● **Task directions**:
Count the lines in the data below that have "When" in them, and reply with only that number.

*** Begin section ***

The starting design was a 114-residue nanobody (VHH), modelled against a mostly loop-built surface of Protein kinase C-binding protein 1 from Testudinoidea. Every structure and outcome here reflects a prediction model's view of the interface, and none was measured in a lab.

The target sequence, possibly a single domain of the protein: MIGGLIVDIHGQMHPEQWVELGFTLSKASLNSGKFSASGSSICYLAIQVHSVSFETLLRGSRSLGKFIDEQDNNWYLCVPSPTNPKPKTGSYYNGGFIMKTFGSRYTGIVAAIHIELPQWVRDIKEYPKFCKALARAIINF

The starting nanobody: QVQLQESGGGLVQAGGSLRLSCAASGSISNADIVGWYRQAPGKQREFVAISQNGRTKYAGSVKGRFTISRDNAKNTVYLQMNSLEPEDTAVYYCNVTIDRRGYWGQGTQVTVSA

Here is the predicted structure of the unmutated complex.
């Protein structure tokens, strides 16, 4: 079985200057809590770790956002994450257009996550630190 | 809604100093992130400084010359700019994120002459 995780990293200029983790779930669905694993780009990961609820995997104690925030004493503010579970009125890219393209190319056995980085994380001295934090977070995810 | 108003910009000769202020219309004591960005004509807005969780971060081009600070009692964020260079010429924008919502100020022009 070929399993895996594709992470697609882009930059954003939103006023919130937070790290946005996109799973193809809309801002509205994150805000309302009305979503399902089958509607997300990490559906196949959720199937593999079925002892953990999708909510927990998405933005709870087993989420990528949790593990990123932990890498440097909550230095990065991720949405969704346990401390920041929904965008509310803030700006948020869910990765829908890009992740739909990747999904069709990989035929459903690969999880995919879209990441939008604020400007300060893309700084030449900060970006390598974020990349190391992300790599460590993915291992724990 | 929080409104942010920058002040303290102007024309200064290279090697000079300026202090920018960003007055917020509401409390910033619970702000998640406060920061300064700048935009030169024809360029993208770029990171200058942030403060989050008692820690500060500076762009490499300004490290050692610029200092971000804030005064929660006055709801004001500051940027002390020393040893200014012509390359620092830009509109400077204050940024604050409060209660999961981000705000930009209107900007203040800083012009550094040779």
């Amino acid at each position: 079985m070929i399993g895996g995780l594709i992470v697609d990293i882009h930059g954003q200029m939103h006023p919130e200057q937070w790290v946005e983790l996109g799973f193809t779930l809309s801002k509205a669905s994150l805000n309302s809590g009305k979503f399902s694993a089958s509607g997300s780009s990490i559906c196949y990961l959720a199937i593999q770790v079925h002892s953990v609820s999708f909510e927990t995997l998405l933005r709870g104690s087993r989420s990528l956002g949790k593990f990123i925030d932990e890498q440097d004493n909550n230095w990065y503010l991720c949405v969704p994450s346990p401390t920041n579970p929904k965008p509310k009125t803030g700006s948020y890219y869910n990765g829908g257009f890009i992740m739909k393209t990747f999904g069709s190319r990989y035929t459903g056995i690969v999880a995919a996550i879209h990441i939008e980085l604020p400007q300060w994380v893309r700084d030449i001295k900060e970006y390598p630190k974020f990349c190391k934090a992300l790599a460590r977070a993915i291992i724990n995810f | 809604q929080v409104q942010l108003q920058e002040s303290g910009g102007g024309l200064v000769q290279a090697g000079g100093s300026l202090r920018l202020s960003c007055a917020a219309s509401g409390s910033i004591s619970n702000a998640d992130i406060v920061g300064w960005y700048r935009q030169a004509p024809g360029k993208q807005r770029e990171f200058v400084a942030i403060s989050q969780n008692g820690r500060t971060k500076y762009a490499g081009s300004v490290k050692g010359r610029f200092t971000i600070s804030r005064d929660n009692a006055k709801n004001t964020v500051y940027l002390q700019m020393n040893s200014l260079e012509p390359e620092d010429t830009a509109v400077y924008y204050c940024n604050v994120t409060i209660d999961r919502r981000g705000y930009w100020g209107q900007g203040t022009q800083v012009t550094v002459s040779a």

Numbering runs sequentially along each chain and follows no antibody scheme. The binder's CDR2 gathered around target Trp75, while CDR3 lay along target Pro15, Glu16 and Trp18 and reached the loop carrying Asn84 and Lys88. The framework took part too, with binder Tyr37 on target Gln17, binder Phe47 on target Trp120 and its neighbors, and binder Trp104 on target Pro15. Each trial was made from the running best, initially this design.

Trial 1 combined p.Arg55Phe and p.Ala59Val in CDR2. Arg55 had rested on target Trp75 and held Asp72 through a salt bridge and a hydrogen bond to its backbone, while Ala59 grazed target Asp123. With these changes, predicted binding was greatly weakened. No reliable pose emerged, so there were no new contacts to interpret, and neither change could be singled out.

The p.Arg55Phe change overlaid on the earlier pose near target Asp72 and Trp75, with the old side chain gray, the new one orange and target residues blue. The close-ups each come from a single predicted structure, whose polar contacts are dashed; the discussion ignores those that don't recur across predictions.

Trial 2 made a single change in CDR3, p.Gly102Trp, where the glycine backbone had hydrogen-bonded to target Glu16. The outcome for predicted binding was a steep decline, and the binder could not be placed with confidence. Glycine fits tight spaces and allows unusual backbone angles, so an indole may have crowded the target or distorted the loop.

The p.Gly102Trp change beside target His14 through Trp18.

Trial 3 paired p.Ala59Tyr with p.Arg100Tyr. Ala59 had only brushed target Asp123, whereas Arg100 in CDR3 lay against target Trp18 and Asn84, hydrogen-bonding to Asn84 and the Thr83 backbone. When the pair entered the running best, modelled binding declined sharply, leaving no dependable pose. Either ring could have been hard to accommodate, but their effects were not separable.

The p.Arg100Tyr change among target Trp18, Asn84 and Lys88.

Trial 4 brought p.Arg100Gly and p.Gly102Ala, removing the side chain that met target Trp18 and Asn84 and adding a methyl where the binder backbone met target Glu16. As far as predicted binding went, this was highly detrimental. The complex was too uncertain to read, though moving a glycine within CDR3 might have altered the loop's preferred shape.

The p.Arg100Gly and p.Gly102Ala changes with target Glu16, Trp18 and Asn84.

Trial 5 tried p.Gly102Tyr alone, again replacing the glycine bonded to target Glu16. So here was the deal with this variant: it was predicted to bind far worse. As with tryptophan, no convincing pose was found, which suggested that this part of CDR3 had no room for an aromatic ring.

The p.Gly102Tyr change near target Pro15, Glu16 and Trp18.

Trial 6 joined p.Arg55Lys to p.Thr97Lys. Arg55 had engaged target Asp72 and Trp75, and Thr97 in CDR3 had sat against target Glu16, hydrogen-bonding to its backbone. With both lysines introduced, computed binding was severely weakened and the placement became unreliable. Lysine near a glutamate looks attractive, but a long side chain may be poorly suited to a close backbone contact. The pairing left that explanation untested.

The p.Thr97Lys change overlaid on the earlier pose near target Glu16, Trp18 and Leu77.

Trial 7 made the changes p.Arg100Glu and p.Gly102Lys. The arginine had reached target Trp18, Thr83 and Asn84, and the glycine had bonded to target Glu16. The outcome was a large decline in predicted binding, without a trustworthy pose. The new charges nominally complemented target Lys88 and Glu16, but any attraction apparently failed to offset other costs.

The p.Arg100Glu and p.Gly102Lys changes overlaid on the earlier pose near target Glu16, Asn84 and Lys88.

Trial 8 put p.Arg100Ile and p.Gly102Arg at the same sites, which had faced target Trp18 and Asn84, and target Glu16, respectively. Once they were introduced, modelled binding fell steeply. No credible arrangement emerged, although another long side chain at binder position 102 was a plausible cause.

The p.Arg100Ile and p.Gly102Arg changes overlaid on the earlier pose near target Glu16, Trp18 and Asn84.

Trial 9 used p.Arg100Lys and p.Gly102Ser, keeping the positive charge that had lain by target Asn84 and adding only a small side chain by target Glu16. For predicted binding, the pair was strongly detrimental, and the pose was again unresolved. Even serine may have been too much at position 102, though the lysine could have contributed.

*** End section ***
*** Begin section ***

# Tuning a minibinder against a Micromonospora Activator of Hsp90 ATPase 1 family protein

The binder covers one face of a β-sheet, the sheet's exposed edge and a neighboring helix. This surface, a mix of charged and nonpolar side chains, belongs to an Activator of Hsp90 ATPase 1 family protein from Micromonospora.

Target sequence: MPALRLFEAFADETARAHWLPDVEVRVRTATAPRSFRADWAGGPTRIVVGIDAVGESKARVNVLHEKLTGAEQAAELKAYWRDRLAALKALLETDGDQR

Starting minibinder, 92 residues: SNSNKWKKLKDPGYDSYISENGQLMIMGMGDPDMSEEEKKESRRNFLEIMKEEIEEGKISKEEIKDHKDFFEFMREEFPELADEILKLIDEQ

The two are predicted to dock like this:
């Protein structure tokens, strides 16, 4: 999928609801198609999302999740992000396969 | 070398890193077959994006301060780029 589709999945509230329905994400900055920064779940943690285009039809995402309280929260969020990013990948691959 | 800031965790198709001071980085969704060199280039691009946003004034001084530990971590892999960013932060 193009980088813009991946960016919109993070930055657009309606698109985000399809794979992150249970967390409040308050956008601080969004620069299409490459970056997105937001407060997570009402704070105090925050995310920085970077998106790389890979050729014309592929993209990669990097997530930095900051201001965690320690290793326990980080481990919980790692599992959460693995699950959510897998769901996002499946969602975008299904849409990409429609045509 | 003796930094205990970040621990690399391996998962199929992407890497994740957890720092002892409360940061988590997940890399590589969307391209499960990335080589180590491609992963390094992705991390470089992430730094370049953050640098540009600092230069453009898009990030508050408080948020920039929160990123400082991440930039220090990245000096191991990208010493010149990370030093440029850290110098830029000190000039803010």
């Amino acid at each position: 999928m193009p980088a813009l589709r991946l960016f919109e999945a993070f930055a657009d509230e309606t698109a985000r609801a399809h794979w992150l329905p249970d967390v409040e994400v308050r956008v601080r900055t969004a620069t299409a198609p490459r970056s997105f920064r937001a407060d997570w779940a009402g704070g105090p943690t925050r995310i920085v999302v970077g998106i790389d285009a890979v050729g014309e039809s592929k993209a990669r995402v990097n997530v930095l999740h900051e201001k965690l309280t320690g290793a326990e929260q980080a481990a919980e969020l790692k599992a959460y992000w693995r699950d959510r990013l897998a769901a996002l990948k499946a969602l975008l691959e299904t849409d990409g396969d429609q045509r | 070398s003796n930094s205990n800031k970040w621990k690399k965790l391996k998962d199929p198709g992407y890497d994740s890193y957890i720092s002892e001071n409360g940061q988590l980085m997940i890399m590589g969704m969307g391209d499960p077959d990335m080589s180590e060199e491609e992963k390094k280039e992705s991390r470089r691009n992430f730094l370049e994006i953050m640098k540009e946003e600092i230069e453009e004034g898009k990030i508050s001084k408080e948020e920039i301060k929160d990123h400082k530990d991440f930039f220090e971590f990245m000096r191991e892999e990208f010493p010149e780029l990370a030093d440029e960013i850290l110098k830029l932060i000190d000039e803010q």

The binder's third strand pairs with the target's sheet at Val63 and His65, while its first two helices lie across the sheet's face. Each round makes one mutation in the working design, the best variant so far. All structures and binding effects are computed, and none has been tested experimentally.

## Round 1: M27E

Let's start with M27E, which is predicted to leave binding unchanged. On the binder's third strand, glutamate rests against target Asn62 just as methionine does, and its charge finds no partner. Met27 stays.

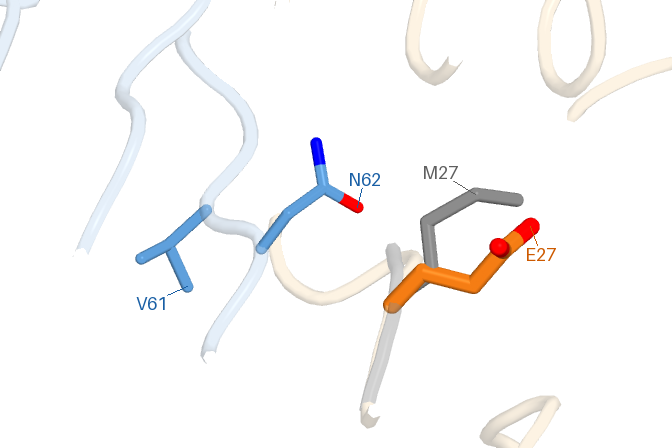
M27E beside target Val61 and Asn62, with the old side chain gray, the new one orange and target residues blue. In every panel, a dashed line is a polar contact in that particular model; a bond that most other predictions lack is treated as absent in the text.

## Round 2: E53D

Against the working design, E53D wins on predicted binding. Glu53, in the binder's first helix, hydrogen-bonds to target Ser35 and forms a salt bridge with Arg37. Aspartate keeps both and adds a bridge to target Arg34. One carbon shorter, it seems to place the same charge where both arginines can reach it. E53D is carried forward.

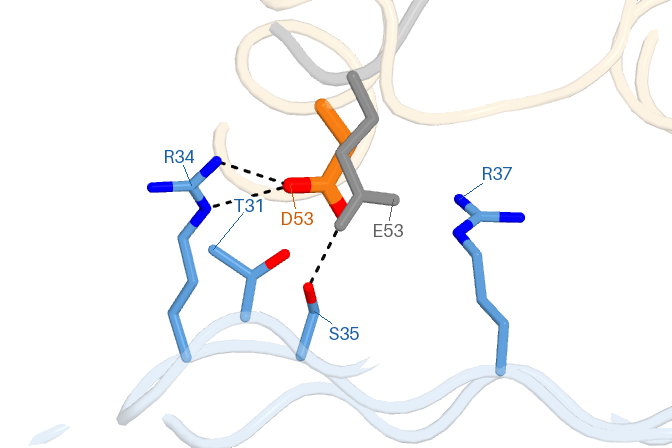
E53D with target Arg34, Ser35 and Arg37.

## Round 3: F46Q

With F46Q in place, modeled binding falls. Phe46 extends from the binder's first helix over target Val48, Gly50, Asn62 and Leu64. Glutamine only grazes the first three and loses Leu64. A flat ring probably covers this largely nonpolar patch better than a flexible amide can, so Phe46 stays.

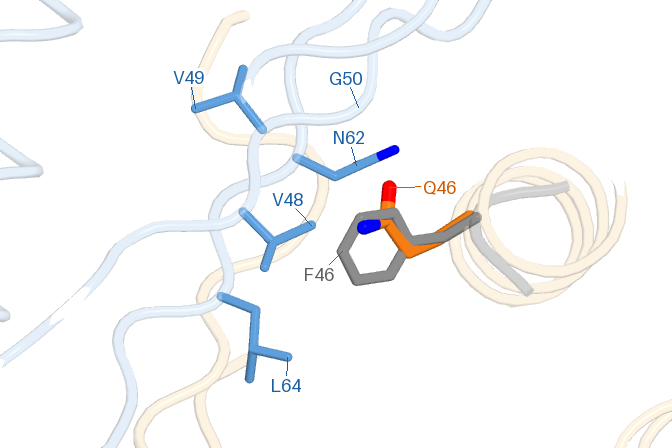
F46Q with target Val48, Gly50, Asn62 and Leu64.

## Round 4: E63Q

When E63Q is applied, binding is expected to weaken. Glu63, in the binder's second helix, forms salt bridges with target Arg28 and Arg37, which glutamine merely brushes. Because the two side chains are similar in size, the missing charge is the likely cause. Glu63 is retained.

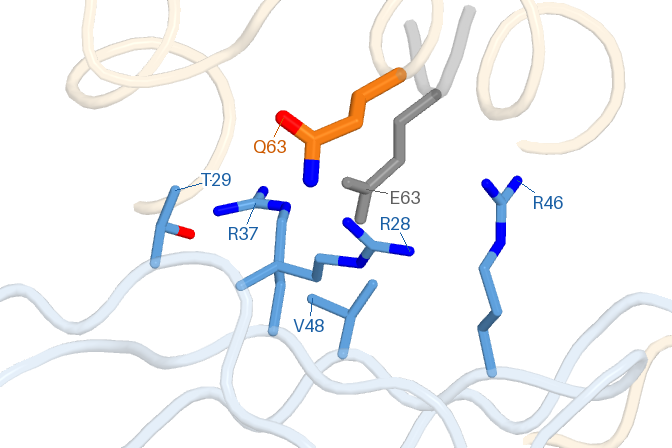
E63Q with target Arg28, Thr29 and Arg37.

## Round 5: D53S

*** End section ***

● **Result**:
2